**SUPPLIED MATERIAL:**
----------

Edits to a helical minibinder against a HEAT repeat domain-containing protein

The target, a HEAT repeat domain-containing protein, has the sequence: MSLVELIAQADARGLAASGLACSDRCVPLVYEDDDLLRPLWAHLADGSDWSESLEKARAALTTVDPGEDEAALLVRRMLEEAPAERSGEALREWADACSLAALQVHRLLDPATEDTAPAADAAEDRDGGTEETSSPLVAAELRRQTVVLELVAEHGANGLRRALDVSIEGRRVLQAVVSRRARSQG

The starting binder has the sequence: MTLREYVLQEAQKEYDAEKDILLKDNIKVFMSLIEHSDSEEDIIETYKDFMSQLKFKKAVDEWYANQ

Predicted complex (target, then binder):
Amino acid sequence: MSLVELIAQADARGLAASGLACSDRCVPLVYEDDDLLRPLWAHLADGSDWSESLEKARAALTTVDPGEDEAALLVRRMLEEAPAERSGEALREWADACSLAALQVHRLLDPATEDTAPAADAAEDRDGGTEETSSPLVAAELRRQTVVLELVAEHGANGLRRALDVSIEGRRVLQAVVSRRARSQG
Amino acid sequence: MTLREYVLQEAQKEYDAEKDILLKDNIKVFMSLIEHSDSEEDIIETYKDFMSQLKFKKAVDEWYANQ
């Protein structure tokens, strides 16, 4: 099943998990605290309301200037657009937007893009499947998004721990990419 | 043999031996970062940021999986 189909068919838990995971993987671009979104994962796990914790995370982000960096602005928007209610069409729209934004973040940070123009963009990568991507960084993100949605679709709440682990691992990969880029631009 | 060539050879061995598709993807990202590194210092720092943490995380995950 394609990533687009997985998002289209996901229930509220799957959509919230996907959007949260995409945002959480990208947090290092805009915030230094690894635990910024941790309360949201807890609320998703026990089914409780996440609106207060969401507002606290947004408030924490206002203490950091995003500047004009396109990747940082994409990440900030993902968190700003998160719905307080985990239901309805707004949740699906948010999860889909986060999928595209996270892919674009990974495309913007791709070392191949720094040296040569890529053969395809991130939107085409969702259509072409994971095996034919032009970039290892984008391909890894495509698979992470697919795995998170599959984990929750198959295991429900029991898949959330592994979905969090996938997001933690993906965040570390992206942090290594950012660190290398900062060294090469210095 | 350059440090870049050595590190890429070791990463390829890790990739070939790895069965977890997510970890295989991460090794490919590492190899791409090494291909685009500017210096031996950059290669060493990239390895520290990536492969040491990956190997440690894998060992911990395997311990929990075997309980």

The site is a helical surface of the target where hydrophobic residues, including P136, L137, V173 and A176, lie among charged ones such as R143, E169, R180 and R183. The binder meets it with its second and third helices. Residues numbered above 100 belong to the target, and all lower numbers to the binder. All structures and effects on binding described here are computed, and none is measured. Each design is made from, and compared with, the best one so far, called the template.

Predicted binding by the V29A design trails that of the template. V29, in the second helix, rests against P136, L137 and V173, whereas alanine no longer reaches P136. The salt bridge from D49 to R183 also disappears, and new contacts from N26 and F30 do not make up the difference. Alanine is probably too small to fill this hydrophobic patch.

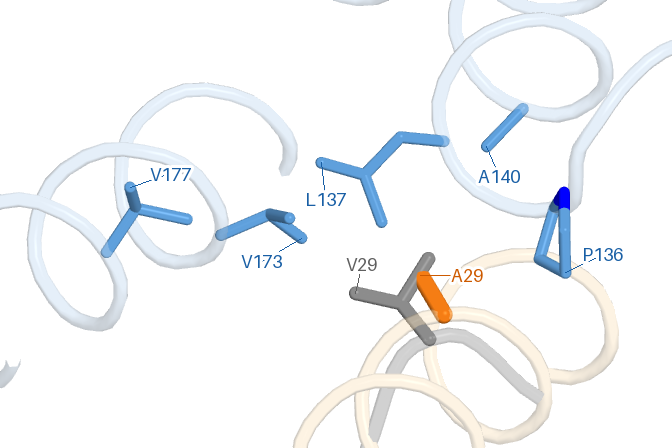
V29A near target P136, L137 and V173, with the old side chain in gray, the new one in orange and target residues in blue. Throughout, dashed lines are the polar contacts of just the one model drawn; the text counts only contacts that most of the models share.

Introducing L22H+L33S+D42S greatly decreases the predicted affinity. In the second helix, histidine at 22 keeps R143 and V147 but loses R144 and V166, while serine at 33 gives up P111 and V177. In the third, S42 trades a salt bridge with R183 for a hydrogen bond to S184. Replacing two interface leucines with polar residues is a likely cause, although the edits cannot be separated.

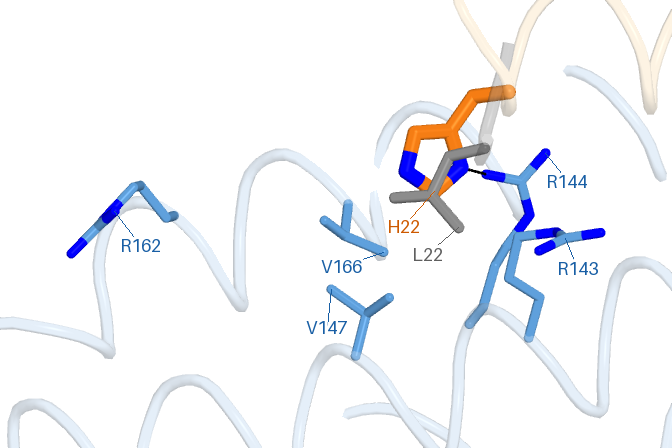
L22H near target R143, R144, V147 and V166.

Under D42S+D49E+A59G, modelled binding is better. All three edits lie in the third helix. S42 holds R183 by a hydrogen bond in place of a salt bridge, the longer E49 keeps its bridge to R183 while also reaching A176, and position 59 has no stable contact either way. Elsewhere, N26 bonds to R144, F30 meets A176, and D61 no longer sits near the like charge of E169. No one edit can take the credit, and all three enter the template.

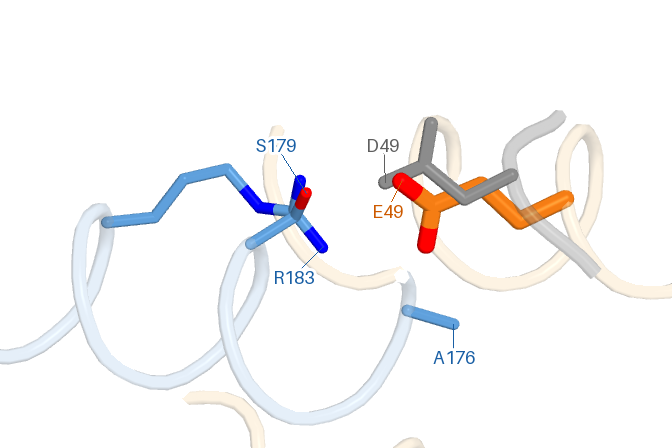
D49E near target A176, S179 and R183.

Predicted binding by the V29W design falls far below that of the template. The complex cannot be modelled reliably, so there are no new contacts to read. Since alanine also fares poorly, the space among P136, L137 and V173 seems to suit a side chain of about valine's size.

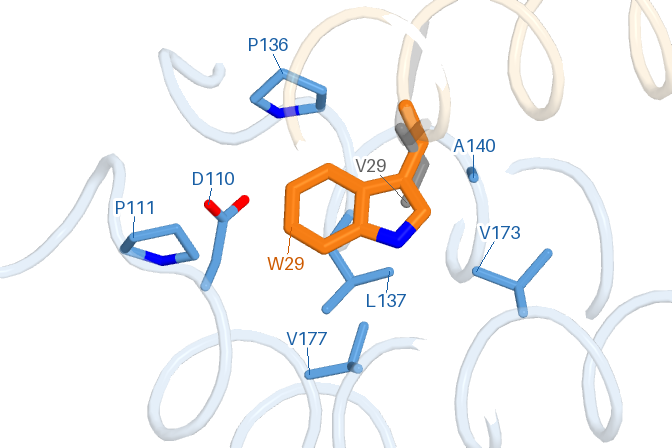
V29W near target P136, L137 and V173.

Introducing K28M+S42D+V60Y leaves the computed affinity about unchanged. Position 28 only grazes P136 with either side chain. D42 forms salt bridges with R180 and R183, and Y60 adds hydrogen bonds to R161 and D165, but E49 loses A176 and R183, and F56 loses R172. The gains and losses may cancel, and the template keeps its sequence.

----------

**WORK ORDER:** Each record should be printed again precisely, though not its pictures.

**ANSWER SPACE:**
Edits to a helical minibinder against a HEAT repeat domain-containing protein

The target, a HEAT repeat domain-containing protein, has the sequence: MSLVELIAQADARGLAASGLACSDRCVPLVYEDDDLLRPLWAHLADGSDWSESLEKARAALTTVDPGEDEAALLVRRMLEEAPAERSGEALREWADACSLAALQVHRLLDPATEDTAPAADAAEDRDGGTEETSSPLVAAELRRQTVVLELVAEHGANGLRRALDVSIEGRRVLQAVVSRRARSQG

The starting binder has the sequence: MTLREYVLQEAQKEYDAEKDILLKDNIKVFMSLIEHSDSEEDIIETYKDFMSQLKFKKAVDEWYANQ

Predicted complex (target, then binder):
Amino acid sequence: MSLVELIAQADARGLAASGLACSDRCVPLVYEDDDLLRPLWAHLADGSDWSESLEKARAALTTVDPGEDEAALLVRRMLEEAPAERSGEALREWADACSLAALQVHRLLDPATEDTAPAADAAEDRDGGTEETSSPLVAAELRRQTVVLELVAEHGANGLRRALDVSIEGRRVLQAVVSRRARSQG
Amino acid sequence: MTLREYVLQEAQKEYDAEKDILLKDNIKVFMSLIEHSDSEEDIIETYKDFMSQLKFKKAVDEWYANQ
């Protein structure tokens, strides 16, 4: 099943998990605290309301200037657009937007893009499947998004721990990419 | 043999031996970062940021999986 189909068919838990995971993987671009979104994962796990914790995370982000960096602005928007209610069409729209934004973040940070123009963009990568991507960084993100949605679709709440682990691992990969880029631009 | 060539050879061995598709993807990202590194210092720092943490995380995950 394609990533687009997985998002289209996901229930509220799957959509919230996907959007949260995409945002959480990208947090290092805009915030230094690894635990910024941790309360949201807890609320998703026990089914409780996440609106207060969401507002606290947004408030924490206002203490950091995003500047004009396109990747940082994409990440900030993902968190700003998160719905307080985990239901309805707004949740699906948010999860889909986060999928595209996270892919674009990974495309913007791709070392191949720094040296040569890529053969395809991130939107085409969702259509072409994971095996034919032009970039290892984008391909890894495509698979992470697919795995998170599959984990929750198959295991429900029991898949959330592994979905969090996938997001933690993906965040570390992206942090290594950012660190290398900062060294090469210095 | 350059440090870049050595590190890429070791990463390829890790990739070939790895069965977890997510970890295989991460090794490919590492190899791409090494291909685009500017210096031996950059290669060493990239390895520290990536492969040491990956190997440690894998060992911990395997311990929990075997309980």

The site is a helical surface of the target where hydrophobic residues, including P136, L137, V173 and A176, lie among charged ones such as R143, E169, R180 and R183. The binder meets it with its second and third helices. Residues numbered above 100 belong to the target, and all lower numbers to the binder. All structures and effects on binding described here are computed, and none is measured. Each design is made from, and compared with, the best one so far, called the template.

Predicted binding by the V29A design trails that of the template. V29, in the second helix, rests against P136, L137 and V173, whereas alanine no longer reaches P136. The salt bridge from D49 to R183 also disappears, and new contacts from N26 and F30 do not make up the difference. Alanine is probably too small to fill this hydrophobic patch.

V29A near target P136, L137 and V173, with the old side chain in gray, the new one in orange and target residues in blue. Throughout, dashed lines are the polar contacts of just the one model drawn; the text counts only contacts that most of the models share.

Introducing L22H+L33S+D42S greatly decreases the predicted affinity. In the second helix, histidine at 22 keeps R143 and V147 but loses R144 and V166, while serine at 33 gives up P111 and V177. In the third, S42 trades a salt bridge with R183 for a hydrogen bond to S184. Replacing two interface leucines with polar residues is a likely cause, although the edits cannot be separated.

L22H near target R143, R144, V147 and V166.

Under D42S+D49E+A59G, modelled binding is better. All three edits lie in the third helix. S42 holds R183 by a hydrogen bond in place of a salt bridge, the longer E49 keeps its bridge to R183 while also reaching A176, and position 59 has no stable contact either way. Elsewhere, N26 bonds to R144, F30 meets A176, and D61 no longer sits near the like charge of E169. No one edit can take the credit, and all three enter the template.

D49E near target A176, S179 and R183.

Predicted binding by the V29W design falls far below that of the template. The complex cannot be modelled reliably, so there are no new contacts to read. Since alanine also fares poorly, the space among P136, L137 and V173 seems to suit a side chain of about valine's size.

V29W near target P136, L137 and V173.

Introducing K28M+S42D+V60Y leaves the computed affinity about unchanged. Position 28 only grazes P136 with either side chain. D42 forms salt bridges with R180 and R183, and Y60 adds hydrogen bonds to R161 and D165, but E49 loses A176 and R183, and F56 loses R172. The gains and losses may cancel, and the template keeps its sequence.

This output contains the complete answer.